> _TASK INPUT_:

*** Begin section ***

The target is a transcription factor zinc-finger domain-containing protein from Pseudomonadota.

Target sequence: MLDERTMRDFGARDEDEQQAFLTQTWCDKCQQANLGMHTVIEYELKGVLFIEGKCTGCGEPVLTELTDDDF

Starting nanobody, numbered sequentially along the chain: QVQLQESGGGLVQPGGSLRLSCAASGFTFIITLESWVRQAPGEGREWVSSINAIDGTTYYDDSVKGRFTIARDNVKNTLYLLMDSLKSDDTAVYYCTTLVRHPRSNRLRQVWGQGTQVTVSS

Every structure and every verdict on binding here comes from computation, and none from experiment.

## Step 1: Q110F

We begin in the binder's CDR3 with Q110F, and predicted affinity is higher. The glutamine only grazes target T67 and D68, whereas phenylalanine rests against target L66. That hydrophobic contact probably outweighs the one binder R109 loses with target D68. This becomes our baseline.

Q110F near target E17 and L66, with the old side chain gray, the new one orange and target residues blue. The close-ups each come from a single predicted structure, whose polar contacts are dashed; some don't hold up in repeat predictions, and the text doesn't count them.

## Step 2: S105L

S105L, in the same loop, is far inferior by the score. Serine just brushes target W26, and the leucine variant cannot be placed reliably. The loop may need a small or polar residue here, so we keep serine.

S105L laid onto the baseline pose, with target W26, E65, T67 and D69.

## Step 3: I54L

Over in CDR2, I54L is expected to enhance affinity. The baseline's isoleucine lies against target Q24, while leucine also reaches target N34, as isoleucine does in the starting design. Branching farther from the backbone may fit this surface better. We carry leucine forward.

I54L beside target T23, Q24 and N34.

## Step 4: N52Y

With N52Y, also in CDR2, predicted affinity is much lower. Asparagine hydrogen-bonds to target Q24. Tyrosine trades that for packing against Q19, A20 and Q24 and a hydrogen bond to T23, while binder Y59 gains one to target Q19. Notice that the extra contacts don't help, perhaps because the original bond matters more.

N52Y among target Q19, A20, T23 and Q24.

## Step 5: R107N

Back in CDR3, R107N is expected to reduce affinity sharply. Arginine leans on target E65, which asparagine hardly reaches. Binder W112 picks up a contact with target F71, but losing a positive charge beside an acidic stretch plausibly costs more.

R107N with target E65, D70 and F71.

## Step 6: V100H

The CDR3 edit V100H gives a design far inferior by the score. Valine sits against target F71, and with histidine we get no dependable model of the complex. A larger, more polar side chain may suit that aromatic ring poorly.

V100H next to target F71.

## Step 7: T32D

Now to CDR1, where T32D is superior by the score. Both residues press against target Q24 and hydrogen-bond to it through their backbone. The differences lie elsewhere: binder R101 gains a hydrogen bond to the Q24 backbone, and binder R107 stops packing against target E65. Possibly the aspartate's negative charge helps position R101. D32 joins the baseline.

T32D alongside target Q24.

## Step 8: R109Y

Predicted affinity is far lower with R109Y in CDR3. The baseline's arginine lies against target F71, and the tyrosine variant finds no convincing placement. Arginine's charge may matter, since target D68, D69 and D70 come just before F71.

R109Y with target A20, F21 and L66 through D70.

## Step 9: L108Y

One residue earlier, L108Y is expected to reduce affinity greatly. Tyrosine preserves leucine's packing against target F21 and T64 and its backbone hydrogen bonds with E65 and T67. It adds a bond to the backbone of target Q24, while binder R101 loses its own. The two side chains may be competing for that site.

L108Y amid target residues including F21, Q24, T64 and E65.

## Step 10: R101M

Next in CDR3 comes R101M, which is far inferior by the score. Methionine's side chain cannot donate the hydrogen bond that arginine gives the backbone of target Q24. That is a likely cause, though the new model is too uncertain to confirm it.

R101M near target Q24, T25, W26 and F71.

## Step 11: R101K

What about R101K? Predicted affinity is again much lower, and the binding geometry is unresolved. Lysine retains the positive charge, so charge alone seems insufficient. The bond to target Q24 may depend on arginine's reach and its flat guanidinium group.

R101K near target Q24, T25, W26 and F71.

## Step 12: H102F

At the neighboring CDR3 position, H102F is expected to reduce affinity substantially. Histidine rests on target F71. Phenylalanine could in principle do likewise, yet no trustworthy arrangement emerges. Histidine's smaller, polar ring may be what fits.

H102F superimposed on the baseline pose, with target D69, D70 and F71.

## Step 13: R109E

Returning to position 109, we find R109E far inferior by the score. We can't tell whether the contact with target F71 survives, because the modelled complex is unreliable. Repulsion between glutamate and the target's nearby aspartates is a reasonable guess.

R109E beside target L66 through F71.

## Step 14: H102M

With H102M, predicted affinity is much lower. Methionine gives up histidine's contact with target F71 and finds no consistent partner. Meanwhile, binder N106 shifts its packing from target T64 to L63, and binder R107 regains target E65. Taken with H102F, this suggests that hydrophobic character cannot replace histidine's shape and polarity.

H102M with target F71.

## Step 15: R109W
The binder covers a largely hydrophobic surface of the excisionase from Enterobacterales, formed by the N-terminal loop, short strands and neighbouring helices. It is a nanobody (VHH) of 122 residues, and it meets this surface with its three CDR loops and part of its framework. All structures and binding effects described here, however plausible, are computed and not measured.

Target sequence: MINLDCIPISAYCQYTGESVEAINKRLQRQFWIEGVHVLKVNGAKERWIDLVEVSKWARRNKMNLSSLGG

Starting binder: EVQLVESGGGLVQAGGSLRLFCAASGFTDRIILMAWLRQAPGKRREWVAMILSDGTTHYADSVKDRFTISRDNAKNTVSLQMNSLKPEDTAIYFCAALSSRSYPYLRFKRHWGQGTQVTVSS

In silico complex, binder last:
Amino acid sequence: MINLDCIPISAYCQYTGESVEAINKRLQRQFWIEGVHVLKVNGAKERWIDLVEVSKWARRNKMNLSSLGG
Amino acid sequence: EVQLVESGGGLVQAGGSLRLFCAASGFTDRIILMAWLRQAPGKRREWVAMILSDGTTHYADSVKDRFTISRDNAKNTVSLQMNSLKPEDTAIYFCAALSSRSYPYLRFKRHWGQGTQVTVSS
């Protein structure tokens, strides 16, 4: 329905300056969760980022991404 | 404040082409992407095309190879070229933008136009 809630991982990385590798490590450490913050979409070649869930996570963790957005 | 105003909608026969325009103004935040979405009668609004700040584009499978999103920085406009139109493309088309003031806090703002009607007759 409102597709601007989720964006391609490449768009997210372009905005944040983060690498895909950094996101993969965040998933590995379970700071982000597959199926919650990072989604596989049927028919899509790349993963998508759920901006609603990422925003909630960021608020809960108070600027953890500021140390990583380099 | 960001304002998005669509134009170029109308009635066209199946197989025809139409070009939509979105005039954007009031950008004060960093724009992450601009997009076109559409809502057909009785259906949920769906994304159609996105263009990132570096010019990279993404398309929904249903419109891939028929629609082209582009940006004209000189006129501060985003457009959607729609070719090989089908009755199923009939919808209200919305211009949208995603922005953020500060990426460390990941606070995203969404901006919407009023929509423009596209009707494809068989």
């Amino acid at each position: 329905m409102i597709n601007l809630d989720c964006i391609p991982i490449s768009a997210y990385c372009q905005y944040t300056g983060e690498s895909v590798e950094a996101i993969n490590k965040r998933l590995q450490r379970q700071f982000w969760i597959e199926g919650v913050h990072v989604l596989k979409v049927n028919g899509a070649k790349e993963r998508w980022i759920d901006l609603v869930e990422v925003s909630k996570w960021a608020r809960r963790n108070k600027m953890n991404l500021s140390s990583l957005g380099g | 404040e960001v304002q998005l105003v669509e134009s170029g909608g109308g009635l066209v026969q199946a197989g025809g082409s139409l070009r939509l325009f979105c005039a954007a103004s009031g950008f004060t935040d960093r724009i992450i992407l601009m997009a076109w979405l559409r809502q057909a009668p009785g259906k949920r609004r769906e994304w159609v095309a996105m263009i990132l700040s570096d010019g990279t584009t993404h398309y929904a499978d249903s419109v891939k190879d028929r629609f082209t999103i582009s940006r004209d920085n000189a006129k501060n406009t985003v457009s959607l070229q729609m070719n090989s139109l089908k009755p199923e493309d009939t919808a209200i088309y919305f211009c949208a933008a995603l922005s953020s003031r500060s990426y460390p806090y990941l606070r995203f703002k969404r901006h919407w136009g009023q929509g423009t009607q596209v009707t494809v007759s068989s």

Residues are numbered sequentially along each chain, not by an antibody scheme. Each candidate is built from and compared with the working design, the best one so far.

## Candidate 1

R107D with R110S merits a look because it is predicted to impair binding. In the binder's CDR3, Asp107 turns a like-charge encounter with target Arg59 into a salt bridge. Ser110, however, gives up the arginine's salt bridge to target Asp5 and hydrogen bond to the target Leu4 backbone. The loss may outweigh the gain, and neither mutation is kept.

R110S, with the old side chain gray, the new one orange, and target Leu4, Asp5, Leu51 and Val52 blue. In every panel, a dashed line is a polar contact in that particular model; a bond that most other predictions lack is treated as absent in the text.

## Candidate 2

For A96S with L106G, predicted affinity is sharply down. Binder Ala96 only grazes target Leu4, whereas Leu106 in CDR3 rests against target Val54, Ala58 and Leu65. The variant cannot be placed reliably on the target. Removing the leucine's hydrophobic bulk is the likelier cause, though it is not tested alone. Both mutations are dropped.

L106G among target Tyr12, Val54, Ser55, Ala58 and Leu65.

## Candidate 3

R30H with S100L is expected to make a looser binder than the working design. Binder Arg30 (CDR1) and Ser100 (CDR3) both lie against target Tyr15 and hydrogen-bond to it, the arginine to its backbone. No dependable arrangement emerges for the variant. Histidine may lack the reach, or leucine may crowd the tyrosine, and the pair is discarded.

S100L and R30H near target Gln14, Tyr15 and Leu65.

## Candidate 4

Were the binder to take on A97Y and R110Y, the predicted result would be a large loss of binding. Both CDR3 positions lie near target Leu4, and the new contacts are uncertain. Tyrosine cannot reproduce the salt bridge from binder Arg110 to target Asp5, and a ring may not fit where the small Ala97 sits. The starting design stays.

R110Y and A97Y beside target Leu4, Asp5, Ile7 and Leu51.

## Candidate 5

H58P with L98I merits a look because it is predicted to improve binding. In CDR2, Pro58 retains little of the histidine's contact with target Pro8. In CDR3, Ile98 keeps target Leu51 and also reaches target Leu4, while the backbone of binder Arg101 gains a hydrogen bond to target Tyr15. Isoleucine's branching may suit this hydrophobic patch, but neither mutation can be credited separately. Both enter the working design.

*** End section ***

> _ABOUT THIS EXERCISE_: For this task, write out exactly the lines of the entries above, starting at the line with "R107D with R110S" and ending at the line with "For A96S with", both included, and no others.

> _FINISHED TASK_:
R107D with R110S merits a look because it is predicted to impair binding. In the binder's CDR3, Asp107 turns a like-charge encounter with target Arg59 into a salt bridge. Ser110, however, gives up the arginine's salt bridge to target Asp5 and hydrogen bond to the target Leu4 backbone. The loss may outweigh the gain, and neither mutation is kept.

R110S, with the old side chain gray, the new one orange, and target Leu4, Asp5, Leu51 and Val52 blue. In every panel, a dashed line is a polar contact in that particular model; a bond that most other predictions lack is treated as absent in the text.

## Candidate 2

For A96S with L106G, predicted affinity is sharply down. Binder Ala96 only grazes target Leu4, whereas Leu106 in CDR3 rests against target Val54, Ala58 and Leu65. The variant cannot be placed reliably on the target. Removing the leucine's hydrophobic bulk is the likelier cause, though it is not tested alone. Both mutations are dropped.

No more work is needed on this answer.